Aberrant Promoter Hypermethylation of RASSF Family Members in Merkel Cell Carcinoma.

Merkel cell carcinoma (MCC) is one of the most aggressive cancers of the skin. RASSFs are a family of tumor suppressors that are frequently inactivated by promoter hypermethylation in various cancers. We studied CpG island promoter hypermethylation in MCC of RASSF2, RASSF5A, RASSF5C and RASSF10 by combined bisulfite restriction analysis (COBRA) in MCC samples and control tissue. We found RASSF2 to be methylated in three out of 43 (7%), RASSF5A in 17 out of 39 (44%, but also 43% in normal tissue), RASSF5C in two out of 26 (8%) and RASSF10 in 19 out of 84 (23%) of the cancer samples. No correlation between the methylation status of the analyzed RASSFs or between RASSF methylation and MCC characteristics (primary versus metastatic, Merkel cell polyoma virus infection, age, sex) was found. Our results show that RASSF2, RASSF5C and RASSF10 are aberrantly hypermethylated in MCC to a varying degree and this might contribute to Merkel cell carcinogenesis.

The SARAH Domain of RASSF1A and Its Tumor Suppressor Function.

The Ras association domain family 1A (RASSF1A) tumor suppressor encodes a Sav-RASSF-Hpo domain (SARAH), which is an interaction domain characterized by hWW45 (dSAV) and MST1/2 (dHpo). In our study, the interaction between RASSF1A and RASSF1C with MST1 and MST2 was demonstrated and it was shown that this interaction depends on the SARAH domain. SARAH domain-deleted RASSF1A had a similar growth-reducing effect as full-length RASSF1A and inhibited anchorage independent growth of the lung cancer cell lines A549 significantly. In cancer cells expressing the SARAH deleted form of RASSF1A, reduced mitotic rates (P = 0.001) with abnormal metaphases (P < 0.001) were observed and a significantly increased rate of apoptosis was found (P = 0.006) compared to full-length RASSF1A. Although the association with microtubules and their stabilization was unaffected, mitotic spindle formation was altered by deletion of the SARAH domain of RASSF1A. In summary, our results suggest that the SARAH domain plays an important role in regulating the function of RASSF1A.

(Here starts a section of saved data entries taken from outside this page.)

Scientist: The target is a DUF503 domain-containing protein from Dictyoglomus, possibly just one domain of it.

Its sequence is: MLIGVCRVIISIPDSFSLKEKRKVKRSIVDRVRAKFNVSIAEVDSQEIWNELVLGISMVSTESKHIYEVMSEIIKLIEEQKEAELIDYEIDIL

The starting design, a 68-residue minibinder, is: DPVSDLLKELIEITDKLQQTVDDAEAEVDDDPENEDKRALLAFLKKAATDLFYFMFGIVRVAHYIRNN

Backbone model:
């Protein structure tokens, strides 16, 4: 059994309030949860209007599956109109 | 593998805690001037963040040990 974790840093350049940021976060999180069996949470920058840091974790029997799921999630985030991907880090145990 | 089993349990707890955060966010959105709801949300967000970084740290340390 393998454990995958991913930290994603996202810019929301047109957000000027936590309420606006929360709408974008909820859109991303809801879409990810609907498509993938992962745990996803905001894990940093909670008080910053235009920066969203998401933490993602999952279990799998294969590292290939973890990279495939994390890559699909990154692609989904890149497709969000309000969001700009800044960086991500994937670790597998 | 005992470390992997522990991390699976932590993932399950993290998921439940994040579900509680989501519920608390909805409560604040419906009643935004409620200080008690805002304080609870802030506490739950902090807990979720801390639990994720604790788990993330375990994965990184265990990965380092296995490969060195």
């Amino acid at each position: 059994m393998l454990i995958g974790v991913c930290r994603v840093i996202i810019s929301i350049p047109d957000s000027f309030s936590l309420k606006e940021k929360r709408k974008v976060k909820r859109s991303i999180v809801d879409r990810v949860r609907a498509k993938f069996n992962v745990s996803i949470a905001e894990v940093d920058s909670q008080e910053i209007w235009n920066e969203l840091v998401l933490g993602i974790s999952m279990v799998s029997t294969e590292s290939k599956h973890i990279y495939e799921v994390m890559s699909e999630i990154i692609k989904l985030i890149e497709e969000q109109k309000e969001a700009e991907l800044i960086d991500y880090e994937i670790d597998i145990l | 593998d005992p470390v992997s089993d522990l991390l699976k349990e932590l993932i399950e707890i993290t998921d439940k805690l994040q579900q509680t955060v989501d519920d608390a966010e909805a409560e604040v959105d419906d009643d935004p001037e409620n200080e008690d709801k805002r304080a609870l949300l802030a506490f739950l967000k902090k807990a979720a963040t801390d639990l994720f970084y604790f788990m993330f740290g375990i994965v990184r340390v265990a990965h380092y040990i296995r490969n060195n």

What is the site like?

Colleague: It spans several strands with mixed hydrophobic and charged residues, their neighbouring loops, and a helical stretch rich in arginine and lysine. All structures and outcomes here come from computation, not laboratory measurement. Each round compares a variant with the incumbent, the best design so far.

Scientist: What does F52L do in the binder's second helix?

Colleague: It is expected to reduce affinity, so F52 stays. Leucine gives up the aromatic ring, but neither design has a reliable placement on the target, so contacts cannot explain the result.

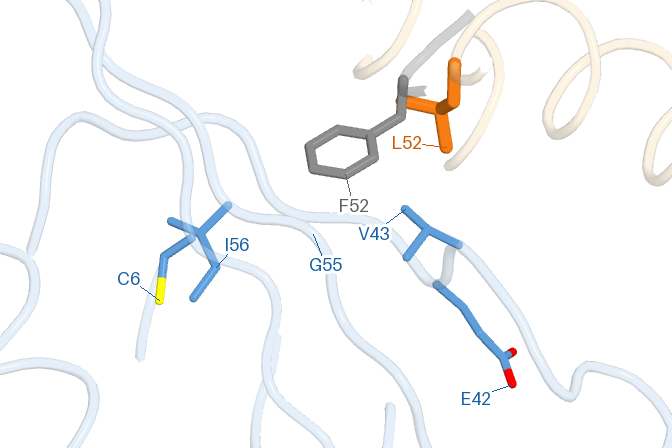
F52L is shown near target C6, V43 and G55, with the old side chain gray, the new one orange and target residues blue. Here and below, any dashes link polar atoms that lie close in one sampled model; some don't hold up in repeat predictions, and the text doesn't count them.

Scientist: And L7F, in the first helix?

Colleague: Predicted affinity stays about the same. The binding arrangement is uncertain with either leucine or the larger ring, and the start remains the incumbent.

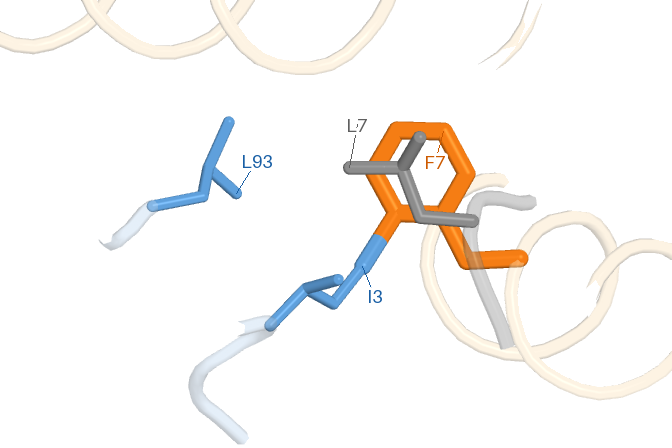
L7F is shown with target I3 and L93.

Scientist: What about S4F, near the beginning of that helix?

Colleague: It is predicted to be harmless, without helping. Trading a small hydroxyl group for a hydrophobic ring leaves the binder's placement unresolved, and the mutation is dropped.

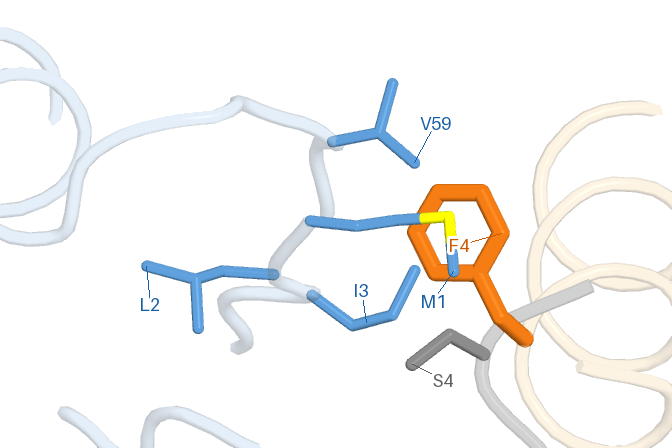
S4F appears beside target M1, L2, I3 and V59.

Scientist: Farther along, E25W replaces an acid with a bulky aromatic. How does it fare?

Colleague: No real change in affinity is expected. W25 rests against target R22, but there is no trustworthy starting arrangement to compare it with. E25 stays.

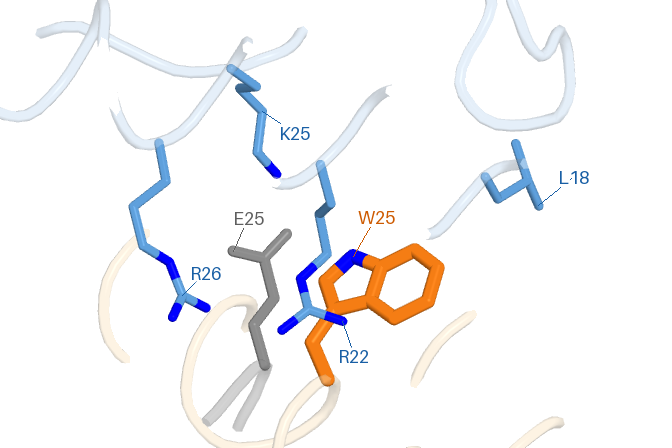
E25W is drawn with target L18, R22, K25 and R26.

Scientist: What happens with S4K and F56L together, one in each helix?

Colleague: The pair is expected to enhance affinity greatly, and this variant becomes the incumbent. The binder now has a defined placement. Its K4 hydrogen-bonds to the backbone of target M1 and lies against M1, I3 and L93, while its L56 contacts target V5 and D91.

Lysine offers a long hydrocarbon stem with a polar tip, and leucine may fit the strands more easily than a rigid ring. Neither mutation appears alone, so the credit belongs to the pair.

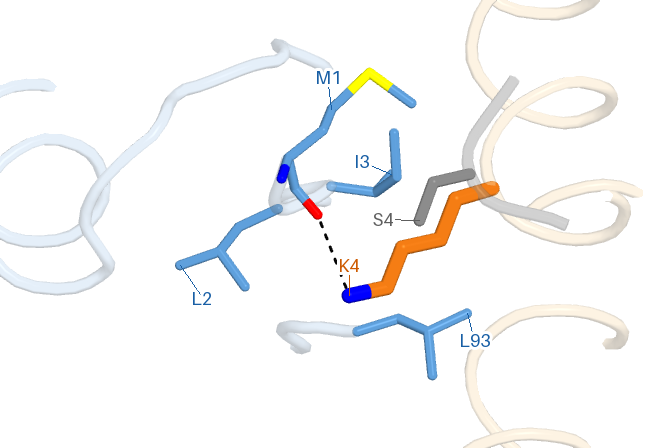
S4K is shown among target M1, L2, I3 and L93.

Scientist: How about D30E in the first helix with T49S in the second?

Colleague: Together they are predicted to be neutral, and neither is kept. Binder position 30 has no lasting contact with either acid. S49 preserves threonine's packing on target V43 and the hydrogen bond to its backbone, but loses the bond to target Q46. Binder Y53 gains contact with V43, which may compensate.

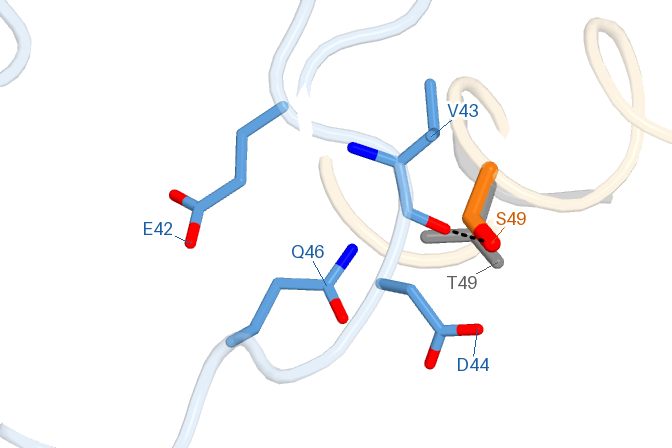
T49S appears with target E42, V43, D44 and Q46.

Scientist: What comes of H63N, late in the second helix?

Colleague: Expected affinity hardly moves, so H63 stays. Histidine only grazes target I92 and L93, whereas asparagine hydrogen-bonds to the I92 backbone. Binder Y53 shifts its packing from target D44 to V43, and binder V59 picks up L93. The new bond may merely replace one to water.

RASSF10 promoter hypermethylation is frequent in malignant melanoma of the skin but uncommon in nevus cell nevi.

The Ras association domain family (RASSF) consists of several tumor suppressor genes, which are frequently silenced in human cancers. We analyzed the epigenetic inactivation of RASSF2 and RASSF10 in malignant melanoma (MM) of the skin, including 5 MM cell lines, 28 primary MM, 33 metastases of MM, 47 nevus cell nevi (NCN), and 22 control tissues. The RASSF2 promoter was epigenetically downregulated in two MM cell lines only, but not in any of the investigated tumor samples. In contrast, hypermethylation of the RASSF10 promoter was found in all investigated cell lines, 19/28 (68%) of the primary MM and 30/33 (91%) of the MM metastases, 2/18 (11%) of the dysplastic NCN, and 0/29 (0%) of the non-dysplastic NCN (difference between MM and all nevi, P<0.001). RASSF10 promoter hypermethylation correlated with a reduced RASSF10 mRNA expression in 3/4 MM cell lines, and treatment with a DNA methylation inhibitor reactivated RASSF10 transcription. Furthermore, immunohistological RASSF10 expression corresponds negatively to its promoter methylation state. In summary, RASSF10 proved to be a characteristically epigenetically silenced tumor suppressor in melanomagenesis, and analysis of RASSF10 methylation status represents a new candidate tool to assist in discrimination between MM and NCN.